Firstly, we need to understand the nitty-gritty of cashless economy before we can relate it to the Nigerian economy hence proffering solutions as to what makes Cashless Economy Policy effective locally.
A cashless economy is one where purchases and transactions are done mainly by electronic means and seldom by cash. This does not mean the total abolition of cash from the economy -as this is impracticable- it means cash will still be spent and acceptable widely but there will be a reduction in the heavy usage of cash and an increase in the use of alternatives to cash due to the negative consequences of cash usage.
THE NEED TO CHANGE FROM OUR CONVENTIONAL CASH-BASED ECONOMY TO A CASHLESS ONE
Nigeria can be regarded as a cash-based economy because majority of retail and commercial payments are made in cash. According to ODIOR, E. and BANUSO, F. (2012), a CBN survey showed cash-related transactions account for 99% of customer activity in Nigerian banks. In addition, it discovered that cash transactions above N150,000 was largest in terms of value (N1469 billion) and second smallest in terms of number or volume (10%).

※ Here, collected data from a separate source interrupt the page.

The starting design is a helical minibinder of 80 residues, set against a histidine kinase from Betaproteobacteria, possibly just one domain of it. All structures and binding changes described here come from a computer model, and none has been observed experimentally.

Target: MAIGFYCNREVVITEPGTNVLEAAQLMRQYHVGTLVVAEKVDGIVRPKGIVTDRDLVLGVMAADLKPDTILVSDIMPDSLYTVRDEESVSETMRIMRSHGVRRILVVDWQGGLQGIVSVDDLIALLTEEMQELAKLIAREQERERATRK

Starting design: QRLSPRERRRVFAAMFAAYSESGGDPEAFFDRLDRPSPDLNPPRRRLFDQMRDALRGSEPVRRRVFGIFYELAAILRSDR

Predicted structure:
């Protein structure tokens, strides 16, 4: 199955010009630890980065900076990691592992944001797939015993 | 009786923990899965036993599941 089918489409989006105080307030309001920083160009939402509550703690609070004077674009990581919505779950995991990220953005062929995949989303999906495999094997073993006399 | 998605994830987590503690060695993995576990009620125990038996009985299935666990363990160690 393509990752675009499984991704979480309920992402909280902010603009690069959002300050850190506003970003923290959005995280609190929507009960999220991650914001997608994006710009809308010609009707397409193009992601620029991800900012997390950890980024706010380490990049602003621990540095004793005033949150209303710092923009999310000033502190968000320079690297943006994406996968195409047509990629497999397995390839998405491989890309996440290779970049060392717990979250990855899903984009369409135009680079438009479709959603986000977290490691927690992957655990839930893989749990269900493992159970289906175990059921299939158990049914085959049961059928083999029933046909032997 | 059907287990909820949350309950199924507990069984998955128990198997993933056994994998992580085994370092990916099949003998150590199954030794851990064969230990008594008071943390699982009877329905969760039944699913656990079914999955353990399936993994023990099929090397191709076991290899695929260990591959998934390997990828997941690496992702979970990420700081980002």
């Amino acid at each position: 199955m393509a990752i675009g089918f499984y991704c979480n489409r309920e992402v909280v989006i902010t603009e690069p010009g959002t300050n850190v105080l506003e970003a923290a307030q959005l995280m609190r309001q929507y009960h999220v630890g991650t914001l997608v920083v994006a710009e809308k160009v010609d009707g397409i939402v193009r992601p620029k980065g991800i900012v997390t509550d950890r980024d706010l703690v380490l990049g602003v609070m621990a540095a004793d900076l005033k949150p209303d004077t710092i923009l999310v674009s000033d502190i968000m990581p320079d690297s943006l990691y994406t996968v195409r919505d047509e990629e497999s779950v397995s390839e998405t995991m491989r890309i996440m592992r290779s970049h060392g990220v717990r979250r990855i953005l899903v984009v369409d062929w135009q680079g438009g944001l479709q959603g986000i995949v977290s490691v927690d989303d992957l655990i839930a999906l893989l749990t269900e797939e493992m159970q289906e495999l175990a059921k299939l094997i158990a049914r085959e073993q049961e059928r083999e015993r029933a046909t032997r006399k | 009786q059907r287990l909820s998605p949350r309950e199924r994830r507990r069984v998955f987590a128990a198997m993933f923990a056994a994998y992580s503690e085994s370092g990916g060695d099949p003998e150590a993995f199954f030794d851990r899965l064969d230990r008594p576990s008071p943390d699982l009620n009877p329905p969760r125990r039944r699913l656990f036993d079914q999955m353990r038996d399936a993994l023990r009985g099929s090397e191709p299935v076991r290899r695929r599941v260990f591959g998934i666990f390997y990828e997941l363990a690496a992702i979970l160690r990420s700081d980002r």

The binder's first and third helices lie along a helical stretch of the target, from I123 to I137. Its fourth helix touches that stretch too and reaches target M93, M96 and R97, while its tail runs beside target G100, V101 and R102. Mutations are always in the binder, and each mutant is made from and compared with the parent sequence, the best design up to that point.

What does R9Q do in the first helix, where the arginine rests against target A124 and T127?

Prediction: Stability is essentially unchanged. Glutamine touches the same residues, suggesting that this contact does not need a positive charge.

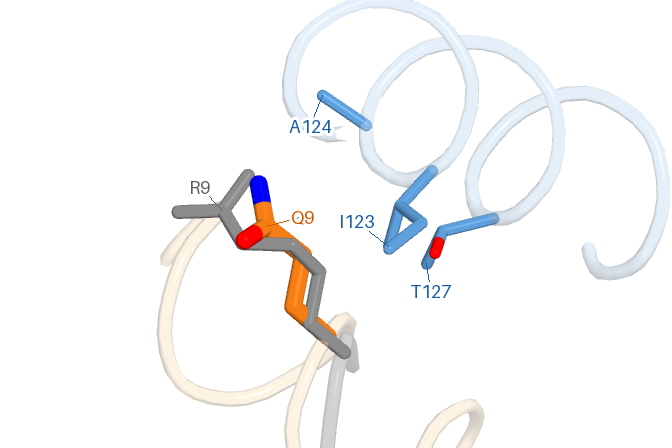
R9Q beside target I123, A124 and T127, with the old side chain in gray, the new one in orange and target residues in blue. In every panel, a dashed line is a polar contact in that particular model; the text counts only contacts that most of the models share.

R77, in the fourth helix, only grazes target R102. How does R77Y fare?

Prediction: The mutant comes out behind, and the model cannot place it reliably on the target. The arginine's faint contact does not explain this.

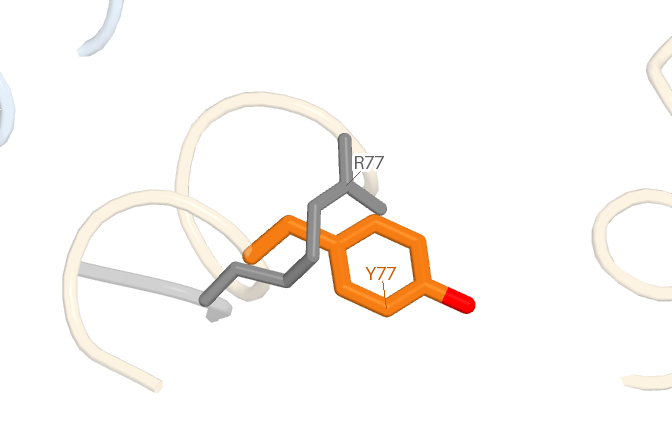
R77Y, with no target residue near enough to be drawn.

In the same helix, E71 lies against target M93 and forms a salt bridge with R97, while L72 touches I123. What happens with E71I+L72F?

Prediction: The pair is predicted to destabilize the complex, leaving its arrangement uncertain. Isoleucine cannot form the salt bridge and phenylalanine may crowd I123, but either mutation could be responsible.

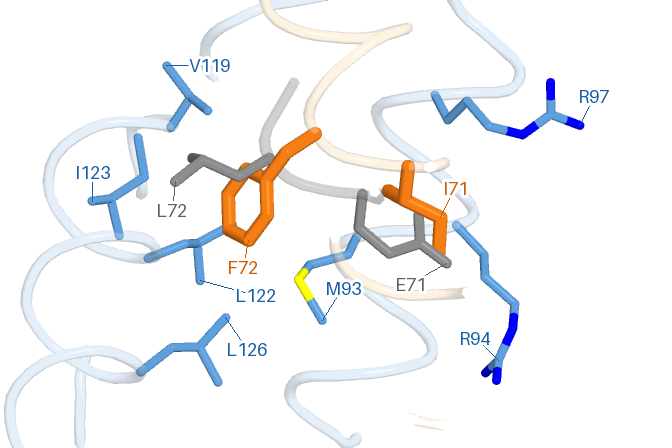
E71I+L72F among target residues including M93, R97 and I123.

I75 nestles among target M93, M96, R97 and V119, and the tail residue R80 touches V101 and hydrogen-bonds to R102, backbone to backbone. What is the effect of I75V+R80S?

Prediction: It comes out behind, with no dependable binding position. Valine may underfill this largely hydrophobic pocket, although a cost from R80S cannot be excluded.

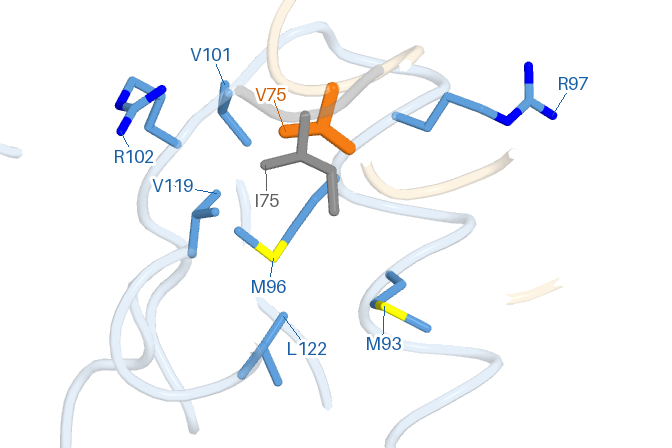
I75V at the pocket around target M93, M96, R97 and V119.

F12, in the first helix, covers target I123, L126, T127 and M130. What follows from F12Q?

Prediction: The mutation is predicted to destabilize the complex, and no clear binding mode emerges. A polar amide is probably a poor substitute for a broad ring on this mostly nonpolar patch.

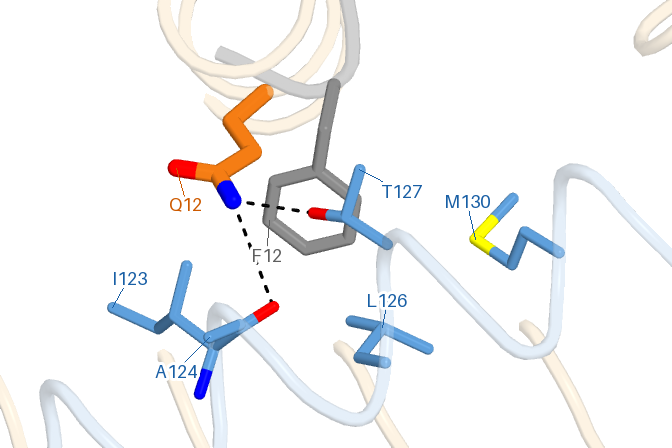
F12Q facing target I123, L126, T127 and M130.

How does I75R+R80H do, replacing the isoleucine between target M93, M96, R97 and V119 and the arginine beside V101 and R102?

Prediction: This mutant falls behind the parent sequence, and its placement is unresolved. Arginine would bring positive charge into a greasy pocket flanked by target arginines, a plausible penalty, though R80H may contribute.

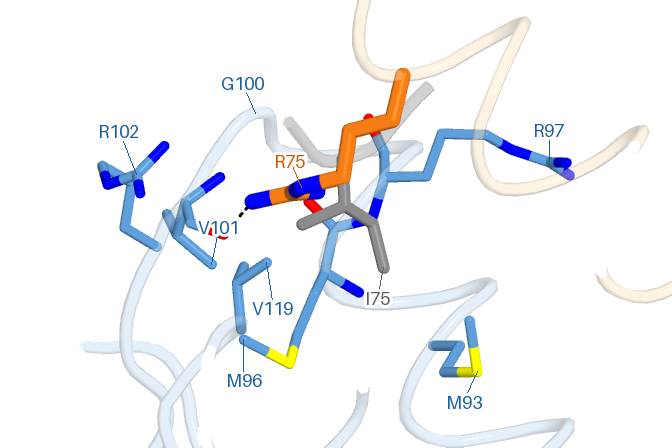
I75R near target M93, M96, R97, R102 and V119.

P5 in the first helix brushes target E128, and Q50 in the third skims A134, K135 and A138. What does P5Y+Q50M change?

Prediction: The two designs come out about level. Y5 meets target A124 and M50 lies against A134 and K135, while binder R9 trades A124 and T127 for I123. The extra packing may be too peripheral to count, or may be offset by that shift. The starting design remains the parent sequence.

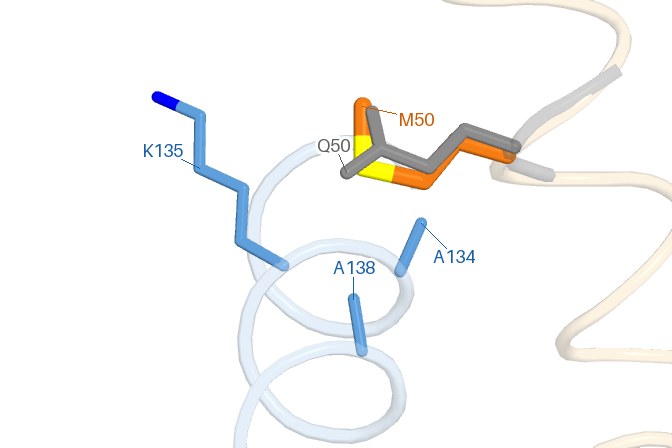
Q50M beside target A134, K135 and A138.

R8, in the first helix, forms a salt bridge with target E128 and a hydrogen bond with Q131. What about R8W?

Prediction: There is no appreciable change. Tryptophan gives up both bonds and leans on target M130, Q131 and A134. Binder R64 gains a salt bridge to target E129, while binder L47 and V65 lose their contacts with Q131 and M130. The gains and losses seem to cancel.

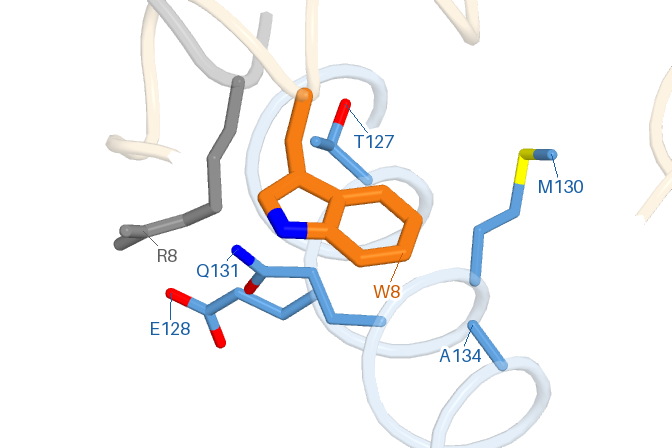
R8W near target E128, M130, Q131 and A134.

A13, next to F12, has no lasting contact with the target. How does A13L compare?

This means that the Nigerian economy is highly dependent on cash usage and highly volatile hence the need for a policy that will save cost in the financial sector. It reduces the cost of cash management as reduced pressure on the physical money in circulation means the notes have a longer life span. It also checks money laundering because electronic platforms of payment are registered and traceable by service providers. It as well provides a solution for the insecurity of cash-in-transit both at corporate and individual levels.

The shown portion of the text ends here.